I mean, obviously, #4 was my favorite, but they’ve all been pretty funny, considering the circumstances. They’ve also been extremely helpful; I can’t tell you how grateful I am for all the new ideas (we actually did the “Colder Weather” video after a woman sitting next to me on an airplane suggested it!) But it occurred to me that I probably should explain, at some point, what the criteria are for a Holderness Family Music Video. And I am going to do that on this Walk West, (formerly Greenroom Communications), blog because the criteria are nearly identical to what we look for here. Why is it worth it to make a video for your company, and what kind of video will be the most successful? The following is a list of what our team here at Walk West, (formerly Greenroom Communications) looks for when crafting stories for our clients.
- What is relatable?
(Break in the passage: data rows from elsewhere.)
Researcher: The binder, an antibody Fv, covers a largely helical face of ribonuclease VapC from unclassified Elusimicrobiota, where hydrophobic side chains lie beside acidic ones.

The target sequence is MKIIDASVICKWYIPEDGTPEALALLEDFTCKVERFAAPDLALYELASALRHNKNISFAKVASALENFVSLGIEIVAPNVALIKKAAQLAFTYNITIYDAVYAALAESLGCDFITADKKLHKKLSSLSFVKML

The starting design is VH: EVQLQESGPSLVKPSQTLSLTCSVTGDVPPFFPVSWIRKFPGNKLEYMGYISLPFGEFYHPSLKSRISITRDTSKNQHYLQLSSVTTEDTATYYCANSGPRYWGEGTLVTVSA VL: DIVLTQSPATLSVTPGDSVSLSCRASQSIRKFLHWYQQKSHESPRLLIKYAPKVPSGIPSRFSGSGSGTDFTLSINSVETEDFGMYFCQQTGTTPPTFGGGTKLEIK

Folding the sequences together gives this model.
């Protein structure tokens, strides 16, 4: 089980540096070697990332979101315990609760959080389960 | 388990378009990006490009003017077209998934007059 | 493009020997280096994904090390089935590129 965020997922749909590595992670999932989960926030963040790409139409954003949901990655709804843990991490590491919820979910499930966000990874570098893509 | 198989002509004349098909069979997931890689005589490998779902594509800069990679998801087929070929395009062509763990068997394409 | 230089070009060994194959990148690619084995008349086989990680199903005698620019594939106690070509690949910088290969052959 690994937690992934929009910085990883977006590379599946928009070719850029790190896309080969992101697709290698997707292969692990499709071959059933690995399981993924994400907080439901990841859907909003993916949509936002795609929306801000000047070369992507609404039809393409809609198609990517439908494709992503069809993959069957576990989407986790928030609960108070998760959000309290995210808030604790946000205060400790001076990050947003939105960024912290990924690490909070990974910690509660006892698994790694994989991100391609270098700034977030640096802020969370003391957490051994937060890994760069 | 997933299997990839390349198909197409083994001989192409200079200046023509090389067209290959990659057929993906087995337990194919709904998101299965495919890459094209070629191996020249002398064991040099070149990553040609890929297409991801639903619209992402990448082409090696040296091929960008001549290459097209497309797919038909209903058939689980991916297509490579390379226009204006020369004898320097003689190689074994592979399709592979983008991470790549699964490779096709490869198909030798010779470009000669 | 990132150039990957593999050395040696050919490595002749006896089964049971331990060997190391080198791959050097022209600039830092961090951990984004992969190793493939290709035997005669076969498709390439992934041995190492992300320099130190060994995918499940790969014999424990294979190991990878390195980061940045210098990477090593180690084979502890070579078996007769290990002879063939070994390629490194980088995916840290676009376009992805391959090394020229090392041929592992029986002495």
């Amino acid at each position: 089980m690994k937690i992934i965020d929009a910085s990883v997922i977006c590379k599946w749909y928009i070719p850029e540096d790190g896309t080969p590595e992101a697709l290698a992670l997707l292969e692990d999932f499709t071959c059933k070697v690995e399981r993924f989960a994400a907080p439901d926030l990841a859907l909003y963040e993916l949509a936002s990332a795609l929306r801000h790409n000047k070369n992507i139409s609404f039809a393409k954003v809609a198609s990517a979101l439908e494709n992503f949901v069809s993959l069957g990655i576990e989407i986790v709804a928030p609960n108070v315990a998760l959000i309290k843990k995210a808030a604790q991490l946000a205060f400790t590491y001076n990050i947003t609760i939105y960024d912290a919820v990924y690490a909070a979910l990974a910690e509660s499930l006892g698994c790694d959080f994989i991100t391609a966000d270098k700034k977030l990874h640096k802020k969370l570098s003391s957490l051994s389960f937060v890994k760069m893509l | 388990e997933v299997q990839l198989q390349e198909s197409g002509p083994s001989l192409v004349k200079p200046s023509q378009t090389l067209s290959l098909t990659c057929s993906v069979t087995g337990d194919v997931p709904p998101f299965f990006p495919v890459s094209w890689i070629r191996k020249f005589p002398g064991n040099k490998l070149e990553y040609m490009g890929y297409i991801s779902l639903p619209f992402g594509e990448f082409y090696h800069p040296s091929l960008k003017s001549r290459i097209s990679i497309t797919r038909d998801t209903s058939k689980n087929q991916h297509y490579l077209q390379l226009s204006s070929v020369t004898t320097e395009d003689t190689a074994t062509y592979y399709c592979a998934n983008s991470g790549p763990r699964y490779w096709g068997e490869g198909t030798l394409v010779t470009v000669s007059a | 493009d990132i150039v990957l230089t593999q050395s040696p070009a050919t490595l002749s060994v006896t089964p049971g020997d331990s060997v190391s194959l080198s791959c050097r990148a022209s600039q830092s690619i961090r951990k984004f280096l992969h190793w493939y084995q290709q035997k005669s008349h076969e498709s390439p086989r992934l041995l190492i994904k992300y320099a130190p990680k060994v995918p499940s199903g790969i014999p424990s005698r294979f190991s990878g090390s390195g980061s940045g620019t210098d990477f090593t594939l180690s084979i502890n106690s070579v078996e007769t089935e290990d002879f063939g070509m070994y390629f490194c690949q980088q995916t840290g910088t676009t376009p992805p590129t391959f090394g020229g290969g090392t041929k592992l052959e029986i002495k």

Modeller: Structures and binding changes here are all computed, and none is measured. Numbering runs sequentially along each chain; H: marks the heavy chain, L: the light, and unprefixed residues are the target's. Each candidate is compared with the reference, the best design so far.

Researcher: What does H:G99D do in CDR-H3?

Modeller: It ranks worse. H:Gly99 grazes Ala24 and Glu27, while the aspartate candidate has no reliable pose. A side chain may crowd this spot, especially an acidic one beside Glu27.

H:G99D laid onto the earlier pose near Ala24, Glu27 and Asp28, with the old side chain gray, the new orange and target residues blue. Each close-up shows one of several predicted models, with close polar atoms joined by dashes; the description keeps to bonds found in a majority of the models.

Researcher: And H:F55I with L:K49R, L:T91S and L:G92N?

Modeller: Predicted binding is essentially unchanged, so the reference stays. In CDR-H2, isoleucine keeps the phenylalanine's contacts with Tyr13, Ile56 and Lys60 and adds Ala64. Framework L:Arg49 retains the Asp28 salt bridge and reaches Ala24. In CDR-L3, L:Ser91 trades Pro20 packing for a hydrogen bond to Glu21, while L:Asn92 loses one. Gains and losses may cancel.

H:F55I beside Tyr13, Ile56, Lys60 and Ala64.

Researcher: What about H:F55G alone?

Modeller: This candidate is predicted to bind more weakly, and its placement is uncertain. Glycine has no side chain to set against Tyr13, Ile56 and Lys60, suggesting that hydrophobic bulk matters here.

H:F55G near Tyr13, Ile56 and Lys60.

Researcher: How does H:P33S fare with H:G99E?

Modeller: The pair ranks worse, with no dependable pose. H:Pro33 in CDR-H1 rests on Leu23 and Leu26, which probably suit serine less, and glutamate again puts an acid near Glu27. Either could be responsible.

This is Number One with a bullet. In our family vids, we want other parents thinking, “Holy cow, do they have a hidden camera in our house? How are they going through the exact same things?” The idea is to establish an emotional (usually the emotion is humor) connection with our audience. If the idea isn’t relatable enough, we move on to something else. Same deal with companies. Our Rex Women’s Center video is an all-out, ridiculous musical production, but at the core of it are relatable moments for soon-to-be moms: everyone giving you random advice, having to pee during every conversation, getting groped by strangers, etc.
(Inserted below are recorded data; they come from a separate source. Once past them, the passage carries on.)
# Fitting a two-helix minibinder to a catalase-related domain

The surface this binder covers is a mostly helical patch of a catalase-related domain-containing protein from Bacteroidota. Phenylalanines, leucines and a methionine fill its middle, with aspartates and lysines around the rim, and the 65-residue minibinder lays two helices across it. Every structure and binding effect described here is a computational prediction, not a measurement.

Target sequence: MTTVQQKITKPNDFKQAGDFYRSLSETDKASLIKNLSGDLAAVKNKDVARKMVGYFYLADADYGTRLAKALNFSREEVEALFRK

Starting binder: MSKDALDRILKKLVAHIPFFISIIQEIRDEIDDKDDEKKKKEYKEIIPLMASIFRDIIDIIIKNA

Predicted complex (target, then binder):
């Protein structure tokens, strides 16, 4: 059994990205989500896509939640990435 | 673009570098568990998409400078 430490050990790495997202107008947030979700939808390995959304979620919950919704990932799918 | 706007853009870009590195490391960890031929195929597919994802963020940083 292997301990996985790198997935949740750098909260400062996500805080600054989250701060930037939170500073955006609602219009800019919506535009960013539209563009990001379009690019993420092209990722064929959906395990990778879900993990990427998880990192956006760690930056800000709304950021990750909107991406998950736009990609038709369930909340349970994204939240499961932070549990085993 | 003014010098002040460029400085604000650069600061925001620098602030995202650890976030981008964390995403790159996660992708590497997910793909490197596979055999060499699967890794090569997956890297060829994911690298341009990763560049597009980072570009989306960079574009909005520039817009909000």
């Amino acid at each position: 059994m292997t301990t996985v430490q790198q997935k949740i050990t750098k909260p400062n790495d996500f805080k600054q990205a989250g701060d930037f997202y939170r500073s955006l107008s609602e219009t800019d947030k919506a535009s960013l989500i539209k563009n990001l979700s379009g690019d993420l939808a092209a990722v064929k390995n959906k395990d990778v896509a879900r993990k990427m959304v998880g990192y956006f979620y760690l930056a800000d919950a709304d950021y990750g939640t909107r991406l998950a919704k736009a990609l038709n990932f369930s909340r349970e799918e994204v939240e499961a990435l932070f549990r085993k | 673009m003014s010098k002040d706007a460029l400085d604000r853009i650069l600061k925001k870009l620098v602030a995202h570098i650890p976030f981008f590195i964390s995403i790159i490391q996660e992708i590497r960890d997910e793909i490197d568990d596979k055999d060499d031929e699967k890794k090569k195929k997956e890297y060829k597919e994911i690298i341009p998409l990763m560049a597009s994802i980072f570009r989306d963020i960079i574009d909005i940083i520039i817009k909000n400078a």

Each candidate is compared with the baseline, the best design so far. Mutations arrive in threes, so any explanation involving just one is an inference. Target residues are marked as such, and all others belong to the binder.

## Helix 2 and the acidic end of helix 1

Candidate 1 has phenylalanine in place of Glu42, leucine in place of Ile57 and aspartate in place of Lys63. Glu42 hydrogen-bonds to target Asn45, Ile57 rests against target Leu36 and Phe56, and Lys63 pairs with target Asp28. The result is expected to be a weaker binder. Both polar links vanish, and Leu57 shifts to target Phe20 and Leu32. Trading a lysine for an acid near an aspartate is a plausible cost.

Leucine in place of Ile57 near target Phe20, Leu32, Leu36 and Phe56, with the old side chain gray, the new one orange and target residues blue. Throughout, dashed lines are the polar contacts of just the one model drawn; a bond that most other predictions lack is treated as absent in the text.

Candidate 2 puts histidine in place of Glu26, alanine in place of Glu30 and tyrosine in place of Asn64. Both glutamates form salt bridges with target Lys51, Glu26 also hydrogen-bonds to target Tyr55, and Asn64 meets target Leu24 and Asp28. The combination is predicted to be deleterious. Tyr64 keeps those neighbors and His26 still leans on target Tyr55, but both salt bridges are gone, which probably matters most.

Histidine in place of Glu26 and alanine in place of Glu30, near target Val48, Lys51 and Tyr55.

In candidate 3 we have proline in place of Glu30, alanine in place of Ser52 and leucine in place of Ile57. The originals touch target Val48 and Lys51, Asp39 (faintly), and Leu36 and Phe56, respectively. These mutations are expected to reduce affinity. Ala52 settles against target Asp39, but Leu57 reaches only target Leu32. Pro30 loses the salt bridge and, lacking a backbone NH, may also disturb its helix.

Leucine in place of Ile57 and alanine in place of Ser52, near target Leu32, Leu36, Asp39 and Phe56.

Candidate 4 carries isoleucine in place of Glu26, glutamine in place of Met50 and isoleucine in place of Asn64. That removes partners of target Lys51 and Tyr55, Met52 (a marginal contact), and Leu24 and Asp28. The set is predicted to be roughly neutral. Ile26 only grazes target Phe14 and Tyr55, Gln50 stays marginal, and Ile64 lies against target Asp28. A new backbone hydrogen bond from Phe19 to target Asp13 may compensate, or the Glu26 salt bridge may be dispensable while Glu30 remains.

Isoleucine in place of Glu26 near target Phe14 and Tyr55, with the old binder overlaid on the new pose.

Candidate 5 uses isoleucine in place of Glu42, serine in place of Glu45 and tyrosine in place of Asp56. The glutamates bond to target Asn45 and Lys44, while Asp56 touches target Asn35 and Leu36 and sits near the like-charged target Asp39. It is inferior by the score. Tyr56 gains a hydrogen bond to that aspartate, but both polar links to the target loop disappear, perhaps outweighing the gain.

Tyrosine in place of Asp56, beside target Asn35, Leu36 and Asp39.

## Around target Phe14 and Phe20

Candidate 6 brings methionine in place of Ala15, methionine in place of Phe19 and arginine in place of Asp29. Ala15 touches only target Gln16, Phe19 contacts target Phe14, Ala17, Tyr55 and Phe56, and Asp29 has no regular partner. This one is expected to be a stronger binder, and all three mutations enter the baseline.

- What is current? This is getting more important every day. Remember the old days when an idea needed to be storyboarded, approved, edited, approved again, planned, shot, edited, and then approved? This happens less and less these days, because the smartest videos are the ones that appear to be living and breathing in the current times. There’s a need for this that arose when Twitter, Facebook, Vine, and YouTube allowed us to make near-instant reactions, and the need is really ramping up now that Periscope and Meerkat are giving us truly INSTANT reactions. In our family video library, we did an Oscar Night video that posted at 4AM while the celebs were still at their after- We did a Southern Snow video that talked about that random viral multicolor blue/black dress (it wasn’t really relevant to the topic, but showed the viewers that the video was fresh). We did instant songwriting for Fox Home Entertainment, and same week turnaround for H&R Block during tax season. They did very well. Now, in the corporate vid world, there is still planning, and approval, and there will always be. But you have to push the envelope to keep it current, or you run the risk of looking a little stale.
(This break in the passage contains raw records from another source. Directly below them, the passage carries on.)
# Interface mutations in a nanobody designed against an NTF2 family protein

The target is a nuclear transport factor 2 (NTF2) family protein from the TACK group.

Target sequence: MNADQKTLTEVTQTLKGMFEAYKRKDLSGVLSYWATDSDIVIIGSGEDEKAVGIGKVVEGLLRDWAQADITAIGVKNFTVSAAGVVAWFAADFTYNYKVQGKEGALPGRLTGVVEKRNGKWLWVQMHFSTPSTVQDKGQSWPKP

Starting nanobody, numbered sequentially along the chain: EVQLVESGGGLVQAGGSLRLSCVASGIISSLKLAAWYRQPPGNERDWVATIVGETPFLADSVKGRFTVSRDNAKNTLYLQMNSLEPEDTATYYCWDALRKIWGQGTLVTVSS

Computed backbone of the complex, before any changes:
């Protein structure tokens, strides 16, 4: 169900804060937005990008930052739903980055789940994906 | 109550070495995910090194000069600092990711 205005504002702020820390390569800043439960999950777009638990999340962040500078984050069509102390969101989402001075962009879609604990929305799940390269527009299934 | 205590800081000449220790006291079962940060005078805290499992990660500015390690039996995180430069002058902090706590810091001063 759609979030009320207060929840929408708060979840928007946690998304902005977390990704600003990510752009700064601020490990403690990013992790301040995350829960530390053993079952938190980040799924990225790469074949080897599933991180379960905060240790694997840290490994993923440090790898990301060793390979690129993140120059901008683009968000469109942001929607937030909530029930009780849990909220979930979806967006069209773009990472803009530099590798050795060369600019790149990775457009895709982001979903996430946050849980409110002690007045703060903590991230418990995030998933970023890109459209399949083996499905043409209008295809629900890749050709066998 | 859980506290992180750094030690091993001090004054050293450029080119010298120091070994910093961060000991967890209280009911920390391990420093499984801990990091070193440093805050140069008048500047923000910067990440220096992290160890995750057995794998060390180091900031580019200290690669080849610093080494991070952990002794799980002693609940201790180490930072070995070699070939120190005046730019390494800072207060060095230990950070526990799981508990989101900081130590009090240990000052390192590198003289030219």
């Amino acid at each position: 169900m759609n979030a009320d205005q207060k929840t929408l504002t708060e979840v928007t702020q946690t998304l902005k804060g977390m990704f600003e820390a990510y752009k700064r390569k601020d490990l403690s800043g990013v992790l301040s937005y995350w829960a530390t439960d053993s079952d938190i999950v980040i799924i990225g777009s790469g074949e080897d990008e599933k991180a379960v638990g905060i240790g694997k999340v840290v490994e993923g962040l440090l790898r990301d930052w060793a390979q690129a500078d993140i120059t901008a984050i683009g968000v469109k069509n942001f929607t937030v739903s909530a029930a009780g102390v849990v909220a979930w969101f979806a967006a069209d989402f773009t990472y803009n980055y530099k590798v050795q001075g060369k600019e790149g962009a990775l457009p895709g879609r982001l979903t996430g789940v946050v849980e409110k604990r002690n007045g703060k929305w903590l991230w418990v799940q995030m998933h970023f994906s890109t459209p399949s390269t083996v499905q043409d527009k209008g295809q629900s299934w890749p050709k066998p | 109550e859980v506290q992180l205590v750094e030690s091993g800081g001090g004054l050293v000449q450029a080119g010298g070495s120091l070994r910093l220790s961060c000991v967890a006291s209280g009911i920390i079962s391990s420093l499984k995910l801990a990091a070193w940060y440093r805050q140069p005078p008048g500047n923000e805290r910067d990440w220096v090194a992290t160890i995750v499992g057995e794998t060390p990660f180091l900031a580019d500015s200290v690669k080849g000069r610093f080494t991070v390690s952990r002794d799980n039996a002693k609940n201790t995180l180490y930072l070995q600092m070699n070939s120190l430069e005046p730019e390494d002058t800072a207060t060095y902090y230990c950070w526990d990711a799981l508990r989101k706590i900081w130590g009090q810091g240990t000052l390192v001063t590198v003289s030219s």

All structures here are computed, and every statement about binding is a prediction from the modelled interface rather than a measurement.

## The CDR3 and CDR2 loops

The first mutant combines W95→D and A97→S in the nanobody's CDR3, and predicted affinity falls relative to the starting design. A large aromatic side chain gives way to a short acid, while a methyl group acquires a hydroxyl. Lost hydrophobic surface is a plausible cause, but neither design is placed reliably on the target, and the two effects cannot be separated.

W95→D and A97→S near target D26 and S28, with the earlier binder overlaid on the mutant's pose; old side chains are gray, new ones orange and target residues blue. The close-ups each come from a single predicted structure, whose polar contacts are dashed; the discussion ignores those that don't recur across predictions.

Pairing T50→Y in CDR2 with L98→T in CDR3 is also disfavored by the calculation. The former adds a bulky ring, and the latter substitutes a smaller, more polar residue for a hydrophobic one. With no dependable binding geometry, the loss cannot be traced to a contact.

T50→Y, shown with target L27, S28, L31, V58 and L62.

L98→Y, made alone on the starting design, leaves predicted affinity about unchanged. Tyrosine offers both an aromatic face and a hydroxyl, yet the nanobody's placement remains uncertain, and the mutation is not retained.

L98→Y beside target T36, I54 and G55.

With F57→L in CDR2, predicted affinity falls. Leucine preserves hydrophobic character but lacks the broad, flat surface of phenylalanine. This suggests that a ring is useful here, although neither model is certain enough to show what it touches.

- What’s the creative vessel? This usually takes the most time to figure out, and if this one doesn’t feel like an amazing fit, you should probably go straight back to the drawing board. Our family vids are so often musical parodies – that’s an easy formula for a creative vessel – find a song you like, and make sure there are some good lyrical similarities (i.e. “All About that Baste”, “Every day they’re hoverin’”, “I like big buses, I cannot lie”). Those hooks are crucial; they get stuck in your head and they make you want to share. In the corporate world, we go with music when it provides a fun, fresh, unexpected atmosphere – for example, who would expect a bunch of hospital ER Doctors to start rapping?
However, we know music doesn’t always fit your needs. Another method we like to use is giving a brand, or a message, an actual human personality. “The Sodfather” is a caricature of a suburban dad mixed with, well, the Godfather. At the core is his message: quit doing stupid crap with your lawn. But the static message comes to life with this dynamic character. Other creative vessels are production heavy: dramatic lighting, slow-mo, time-lapse or animation. And still, we always try to go above and beyond that (even though our Production Director is AMAZING at those things!)
So, there you have it – the things we think about every time someone shouts Y’ALL SHOULD MAKE A VIDEO!!